I was reflective for a long time after finishing the book, as I saw myself, my loved ones, and the people around me through a new lens. Trivial things felt a little more trivial. Dreams and ambitious felt a little more urgent. (Doughty poses, hopefully, that being death-aware isn’t depressing, that it is actually the fuel that drives us toward our achievements and legacies because in our heart of hearts we know our time here is limited.)
The more we accept death as a normal part of our lives, the more we can talk and think about it in a constructive way and find out what’s important to us. Being death-aware can also help prepare us for what Doughty calls a “good death,” which can mean something different to each person.
One person’s good death could mean giving away most of their possessions near the end so that they’re not leaving so many things behind. It could mean making amends with certain individuals in your life as you acknowledge that you truly don’t know when your time will be up for such an opportunity.

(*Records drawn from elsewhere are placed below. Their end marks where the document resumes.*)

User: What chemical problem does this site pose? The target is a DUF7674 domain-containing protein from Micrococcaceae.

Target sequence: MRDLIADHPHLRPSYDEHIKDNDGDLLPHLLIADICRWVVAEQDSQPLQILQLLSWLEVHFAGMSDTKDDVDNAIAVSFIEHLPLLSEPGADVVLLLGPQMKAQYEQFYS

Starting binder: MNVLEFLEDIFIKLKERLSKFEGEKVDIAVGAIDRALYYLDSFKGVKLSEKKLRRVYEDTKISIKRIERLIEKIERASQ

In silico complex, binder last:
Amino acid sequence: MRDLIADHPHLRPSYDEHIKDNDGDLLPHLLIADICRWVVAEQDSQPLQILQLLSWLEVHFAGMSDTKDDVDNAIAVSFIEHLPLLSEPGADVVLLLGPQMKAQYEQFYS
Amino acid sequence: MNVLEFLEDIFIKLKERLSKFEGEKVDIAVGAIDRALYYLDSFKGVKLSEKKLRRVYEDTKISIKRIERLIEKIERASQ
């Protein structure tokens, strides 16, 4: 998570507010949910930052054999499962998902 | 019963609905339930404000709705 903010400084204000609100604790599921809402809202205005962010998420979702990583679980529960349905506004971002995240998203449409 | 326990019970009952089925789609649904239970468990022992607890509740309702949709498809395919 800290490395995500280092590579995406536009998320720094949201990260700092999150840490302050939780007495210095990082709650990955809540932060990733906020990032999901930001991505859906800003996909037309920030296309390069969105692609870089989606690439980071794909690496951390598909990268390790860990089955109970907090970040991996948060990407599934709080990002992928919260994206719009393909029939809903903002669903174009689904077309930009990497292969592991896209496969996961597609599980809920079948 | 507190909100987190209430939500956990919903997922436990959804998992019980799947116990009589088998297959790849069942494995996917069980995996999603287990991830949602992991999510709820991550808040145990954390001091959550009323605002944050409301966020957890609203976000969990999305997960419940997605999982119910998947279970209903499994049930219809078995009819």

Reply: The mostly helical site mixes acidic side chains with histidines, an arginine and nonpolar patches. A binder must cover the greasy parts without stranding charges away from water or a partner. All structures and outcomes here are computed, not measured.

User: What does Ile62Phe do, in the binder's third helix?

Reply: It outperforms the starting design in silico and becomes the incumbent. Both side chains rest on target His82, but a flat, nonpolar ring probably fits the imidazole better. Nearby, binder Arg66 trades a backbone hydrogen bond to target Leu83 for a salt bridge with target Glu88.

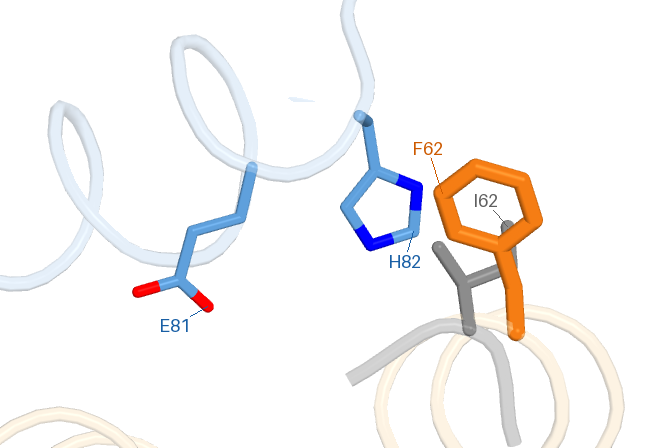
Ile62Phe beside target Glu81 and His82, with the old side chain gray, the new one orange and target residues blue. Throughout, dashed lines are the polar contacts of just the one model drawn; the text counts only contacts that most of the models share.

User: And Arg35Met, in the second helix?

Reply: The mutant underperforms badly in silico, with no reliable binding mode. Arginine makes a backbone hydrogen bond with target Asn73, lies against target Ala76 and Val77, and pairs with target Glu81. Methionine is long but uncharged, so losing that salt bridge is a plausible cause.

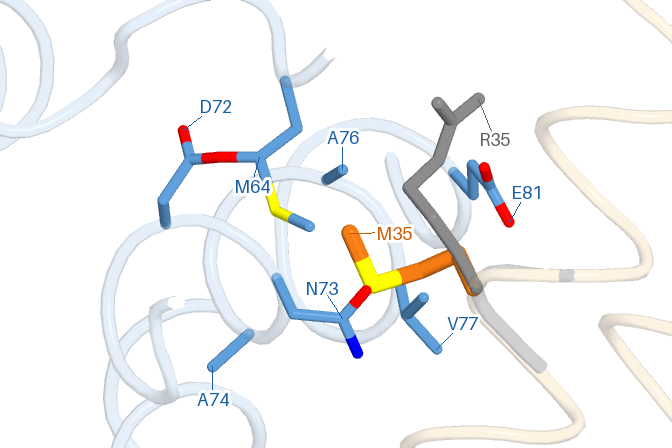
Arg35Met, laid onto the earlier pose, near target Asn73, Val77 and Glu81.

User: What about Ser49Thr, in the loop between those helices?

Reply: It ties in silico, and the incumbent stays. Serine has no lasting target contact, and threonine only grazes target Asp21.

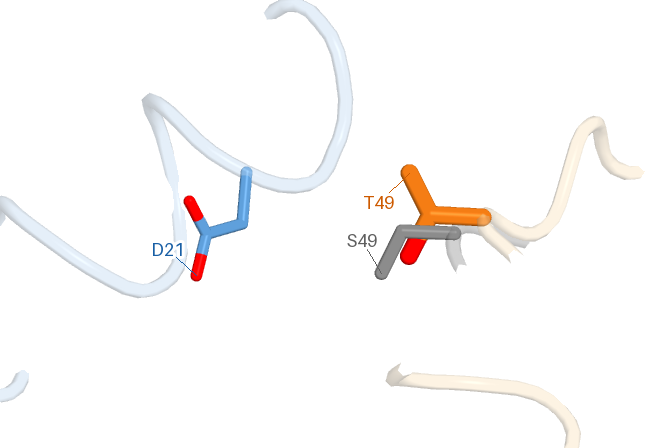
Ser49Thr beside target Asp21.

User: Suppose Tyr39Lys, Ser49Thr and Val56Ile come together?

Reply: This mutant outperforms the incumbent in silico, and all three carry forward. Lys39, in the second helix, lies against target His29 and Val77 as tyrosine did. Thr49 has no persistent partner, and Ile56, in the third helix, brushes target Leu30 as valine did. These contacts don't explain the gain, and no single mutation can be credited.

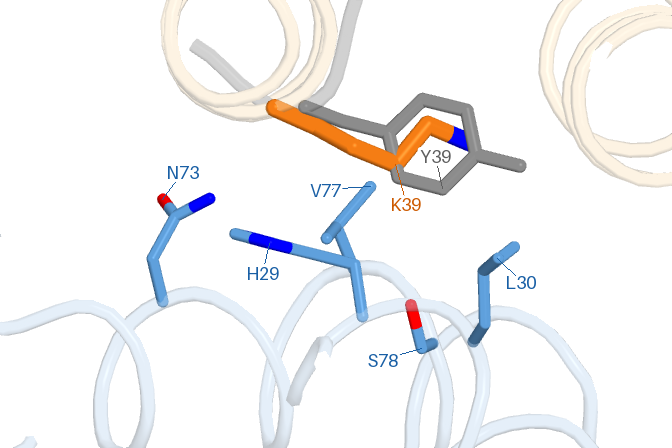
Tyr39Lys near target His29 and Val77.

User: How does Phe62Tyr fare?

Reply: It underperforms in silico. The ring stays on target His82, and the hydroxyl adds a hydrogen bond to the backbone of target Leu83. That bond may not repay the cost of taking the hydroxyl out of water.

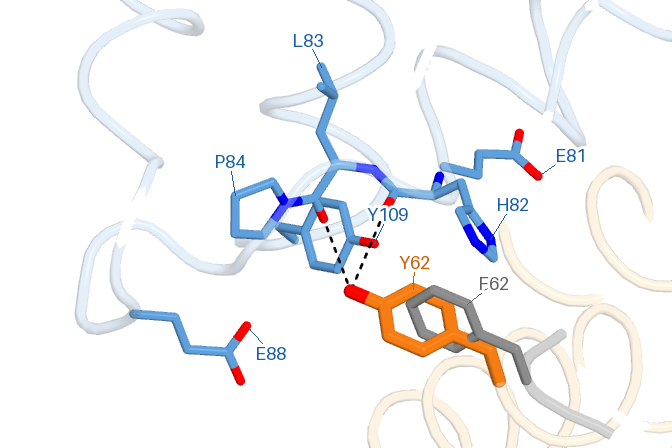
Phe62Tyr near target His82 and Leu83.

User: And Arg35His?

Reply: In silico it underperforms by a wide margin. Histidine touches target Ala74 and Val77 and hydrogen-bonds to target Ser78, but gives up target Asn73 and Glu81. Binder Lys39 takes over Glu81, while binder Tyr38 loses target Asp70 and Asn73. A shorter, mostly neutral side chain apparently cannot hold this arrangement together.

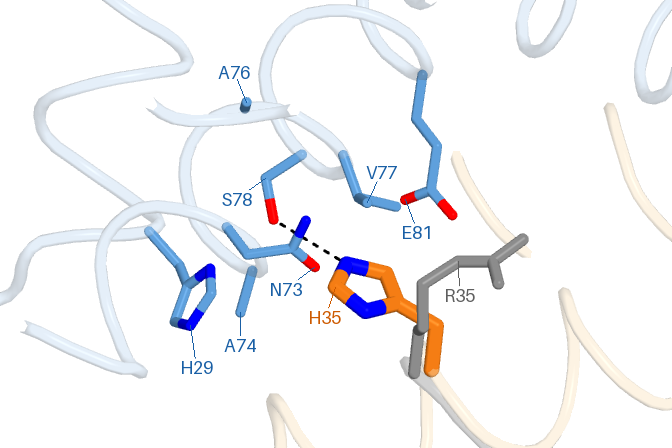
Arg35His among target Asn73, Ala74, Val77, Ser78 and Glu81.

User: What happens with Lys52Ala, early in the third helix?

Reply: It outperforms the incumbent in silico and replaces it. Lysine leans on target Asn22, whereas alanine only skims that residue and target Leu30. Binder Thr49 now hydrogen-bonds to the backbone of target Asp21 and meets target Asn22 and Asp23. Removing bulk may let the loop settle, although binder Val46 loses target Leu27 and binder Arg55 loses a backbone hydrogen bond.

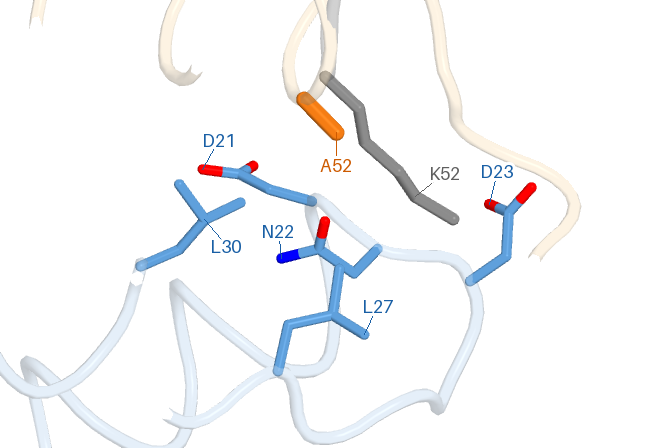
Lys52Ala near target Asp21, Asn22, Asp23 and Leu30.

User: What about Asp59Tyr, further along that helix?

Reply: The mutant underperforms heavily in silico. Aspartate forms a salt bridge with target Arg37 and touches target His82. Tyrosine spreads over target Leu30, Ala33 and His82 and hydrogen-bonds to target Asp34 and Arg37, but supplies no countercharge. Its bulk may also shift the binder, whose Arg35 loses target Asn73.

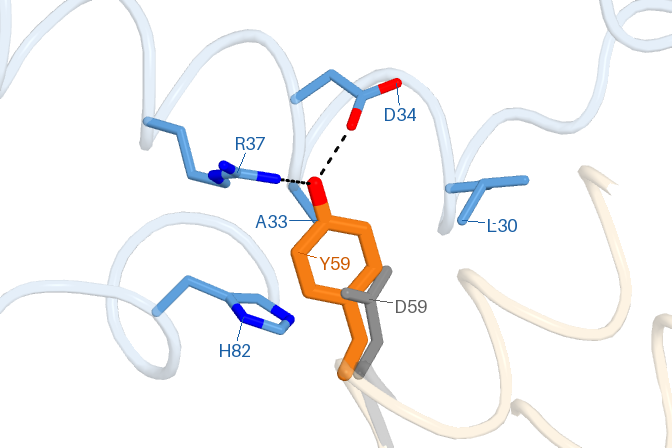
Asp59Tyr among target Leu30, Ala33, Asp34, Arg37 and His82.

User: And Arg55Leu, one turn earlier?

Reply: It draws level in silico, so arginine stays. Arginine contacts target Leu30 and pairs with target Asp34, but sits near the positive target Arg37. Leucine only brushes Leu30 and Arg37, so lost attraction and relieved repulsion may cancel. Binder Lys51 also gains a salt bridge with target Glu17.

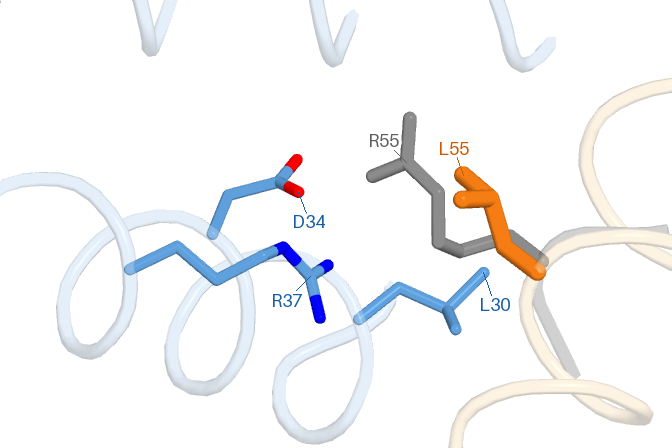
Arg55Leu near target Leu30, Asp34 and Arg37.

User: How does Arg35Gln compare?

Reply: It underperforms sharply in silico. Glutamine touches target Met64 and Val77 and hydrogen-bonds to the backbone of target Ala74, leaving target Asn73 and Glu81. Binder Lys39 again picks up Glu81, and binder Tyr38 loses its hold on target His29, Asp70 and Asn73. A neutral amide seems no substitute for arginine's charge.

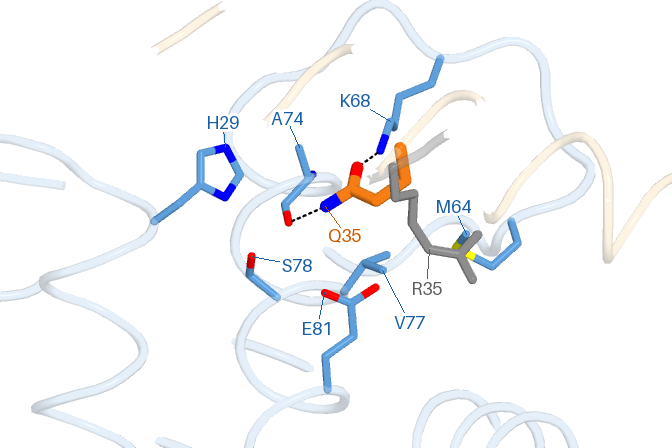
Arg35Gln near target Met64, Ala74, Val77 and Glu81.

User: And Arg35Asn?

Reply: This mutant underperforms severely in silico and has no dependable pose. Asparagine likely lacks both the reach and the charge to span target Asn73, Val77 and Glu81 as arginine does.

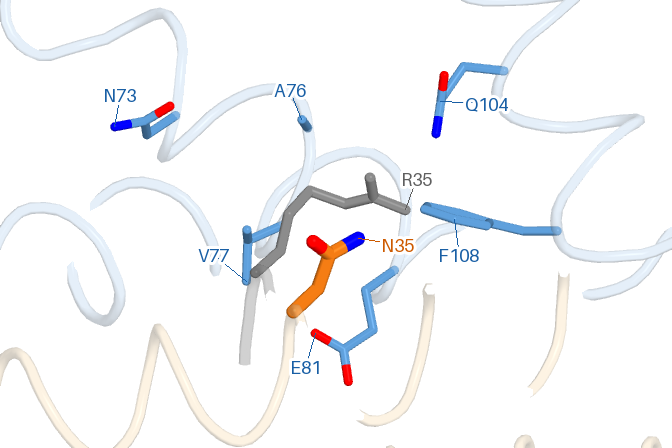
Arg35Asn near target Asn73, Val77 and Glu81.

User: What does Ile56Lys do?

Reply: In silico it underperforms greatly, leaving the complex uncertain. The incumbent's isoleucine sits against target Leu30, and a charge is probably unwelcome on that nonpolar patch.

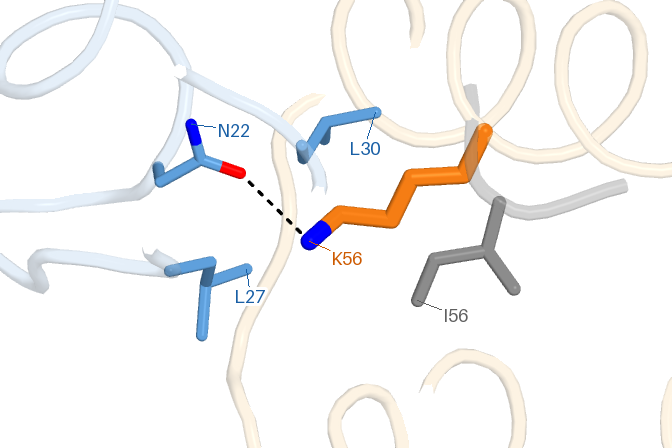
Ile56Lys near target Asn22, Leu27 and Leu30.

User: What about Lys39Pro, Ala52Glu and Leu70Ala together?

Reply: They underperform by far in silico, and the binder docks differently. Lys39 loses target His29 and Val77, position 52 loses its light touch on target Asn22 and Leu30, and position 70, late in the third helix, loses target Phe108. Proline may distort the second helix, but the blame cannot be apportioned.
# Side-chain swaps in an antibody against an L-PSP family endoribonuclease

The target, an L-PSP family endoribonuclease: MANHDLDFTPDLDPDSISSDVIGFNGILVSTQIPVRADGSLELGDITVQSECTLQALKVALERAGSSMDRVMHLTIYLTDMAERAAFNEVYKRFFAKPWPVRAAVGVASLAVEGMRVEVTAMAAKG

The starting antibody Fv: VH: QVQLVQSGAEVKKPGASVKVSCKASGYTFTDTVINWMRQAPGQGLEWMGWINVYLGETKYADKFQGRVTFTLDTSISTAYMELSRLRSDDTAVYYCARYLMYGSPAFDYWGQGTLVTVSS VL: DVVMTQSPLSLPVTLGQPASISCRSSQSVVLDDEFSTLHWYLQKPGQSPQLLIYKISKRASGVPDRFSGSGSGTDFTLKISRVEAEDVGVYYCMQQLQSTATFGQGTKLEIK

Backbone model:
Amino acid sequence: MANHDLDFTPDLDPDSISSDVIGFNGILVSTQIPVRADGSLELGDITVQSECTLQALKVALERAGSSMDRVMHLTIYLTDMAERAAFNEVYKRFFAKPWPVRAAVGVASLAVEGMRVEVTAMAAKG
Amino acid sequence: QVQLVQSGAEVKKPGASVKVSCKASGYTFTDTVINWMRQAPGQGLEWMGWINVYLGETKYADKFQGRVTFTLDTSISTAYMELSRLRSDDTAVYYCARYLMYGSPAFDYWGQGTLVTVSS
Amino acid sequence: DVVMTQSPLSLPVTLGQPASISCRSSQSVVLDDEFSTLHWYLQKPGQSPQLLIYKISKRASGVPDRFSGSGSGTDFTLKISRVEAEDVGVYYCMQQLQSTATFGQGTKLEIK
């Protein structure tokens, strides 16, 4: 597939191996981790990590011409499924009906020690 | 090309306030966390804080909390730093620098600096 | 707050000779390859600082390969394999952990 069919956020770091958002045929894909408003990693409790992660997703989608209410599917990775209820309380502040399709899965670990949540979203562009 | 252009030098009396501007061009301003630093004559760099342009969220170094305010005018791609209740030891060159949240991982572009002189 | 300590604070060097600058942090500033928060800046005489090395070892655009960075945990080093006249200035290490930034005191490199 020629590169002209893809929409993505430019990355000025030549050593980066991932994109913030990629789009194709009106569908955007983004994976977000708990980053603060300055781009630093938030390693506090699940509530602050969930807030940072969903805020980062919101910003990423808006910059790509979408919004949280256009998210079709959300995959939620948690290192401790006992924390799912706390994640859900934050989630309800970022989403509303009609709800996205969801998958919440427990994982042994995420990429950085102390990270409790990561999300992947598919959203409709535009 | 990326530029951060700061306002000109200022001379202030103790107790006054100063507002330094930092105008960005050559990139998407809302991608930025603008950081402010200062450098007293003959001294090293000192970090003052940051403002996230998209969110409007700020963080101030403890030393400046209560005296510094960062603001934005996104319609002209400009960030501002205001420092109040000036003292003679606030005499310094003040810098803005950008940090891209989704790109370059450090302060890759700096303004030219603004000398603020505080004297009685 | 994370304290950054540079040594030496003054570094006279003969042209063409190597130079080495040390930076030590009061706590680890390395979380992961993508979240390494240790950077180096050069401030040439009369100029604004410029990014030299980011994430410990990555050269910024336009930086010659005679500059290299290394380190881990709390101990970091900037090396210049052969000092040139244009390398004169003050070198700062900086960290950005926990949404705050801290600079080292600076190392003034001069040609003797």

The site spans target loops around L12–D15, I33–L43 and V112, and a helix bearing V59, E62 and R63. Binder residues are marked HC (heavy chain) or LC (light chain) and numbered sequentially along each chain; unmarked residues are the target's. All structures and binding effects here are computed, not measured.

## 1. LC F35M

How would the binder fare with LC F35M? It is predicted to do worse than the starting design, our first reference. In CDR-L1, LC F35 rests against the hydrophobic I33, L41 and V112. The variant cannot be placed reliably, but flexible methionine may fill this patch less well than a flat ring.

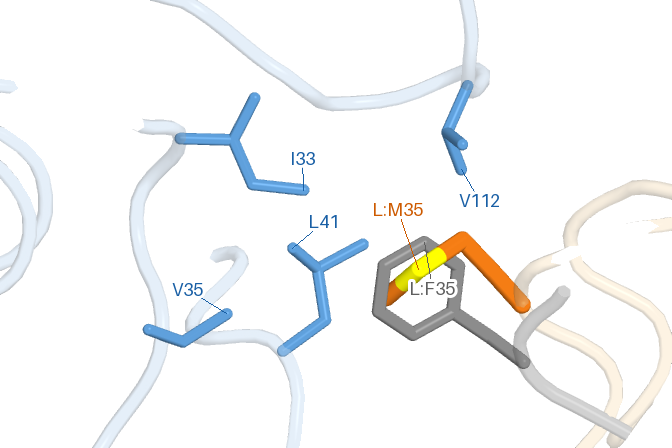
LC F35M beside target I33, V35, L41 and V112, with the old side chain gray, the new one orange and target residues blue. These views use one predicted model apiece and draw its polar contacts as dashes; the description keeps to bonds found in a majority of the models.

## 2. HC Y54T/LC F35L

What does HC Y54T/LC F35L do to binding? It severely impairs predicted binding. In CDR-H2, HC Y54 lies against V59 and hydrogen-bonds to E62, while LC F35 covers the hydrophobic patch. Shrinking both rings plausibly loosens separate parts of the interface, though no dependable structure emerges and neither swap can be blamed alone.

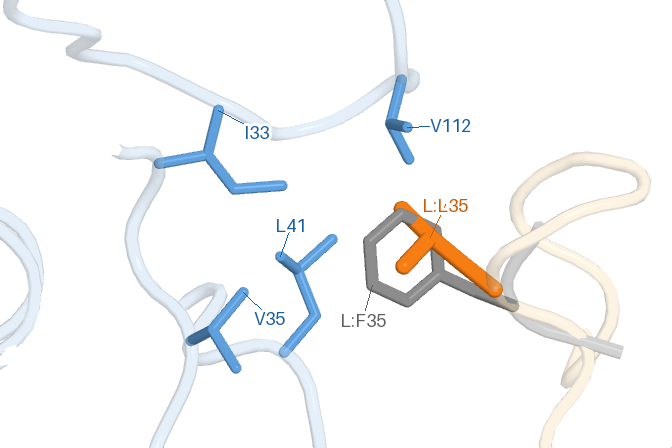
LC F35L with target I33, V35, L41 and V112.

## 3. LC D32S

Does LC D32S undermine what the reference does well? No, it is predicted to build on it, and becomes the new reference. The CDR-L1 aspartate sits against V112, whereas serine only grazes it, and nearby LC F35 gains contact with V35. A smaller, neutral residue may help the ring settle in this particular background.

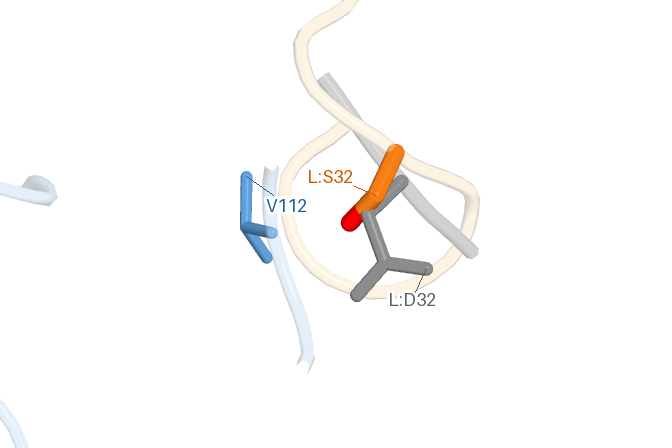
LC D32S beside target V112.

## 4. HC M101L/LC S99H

It could mean understanding your options within the traditional funeral industry (or outside of it) and making decisions so your loved ones don’t have to. It could mean releasing the root cause of your fears of death so you can enjoy living with a little less burden.
On her website, The Order of the Good Death, Doughty has plenty of reading materials and resources to help us get educated on how to engage with death in a healthy way, without overt fear and despair. It is indeed overwhelming to think about, but Doughty suggests that it doesn’t have to be.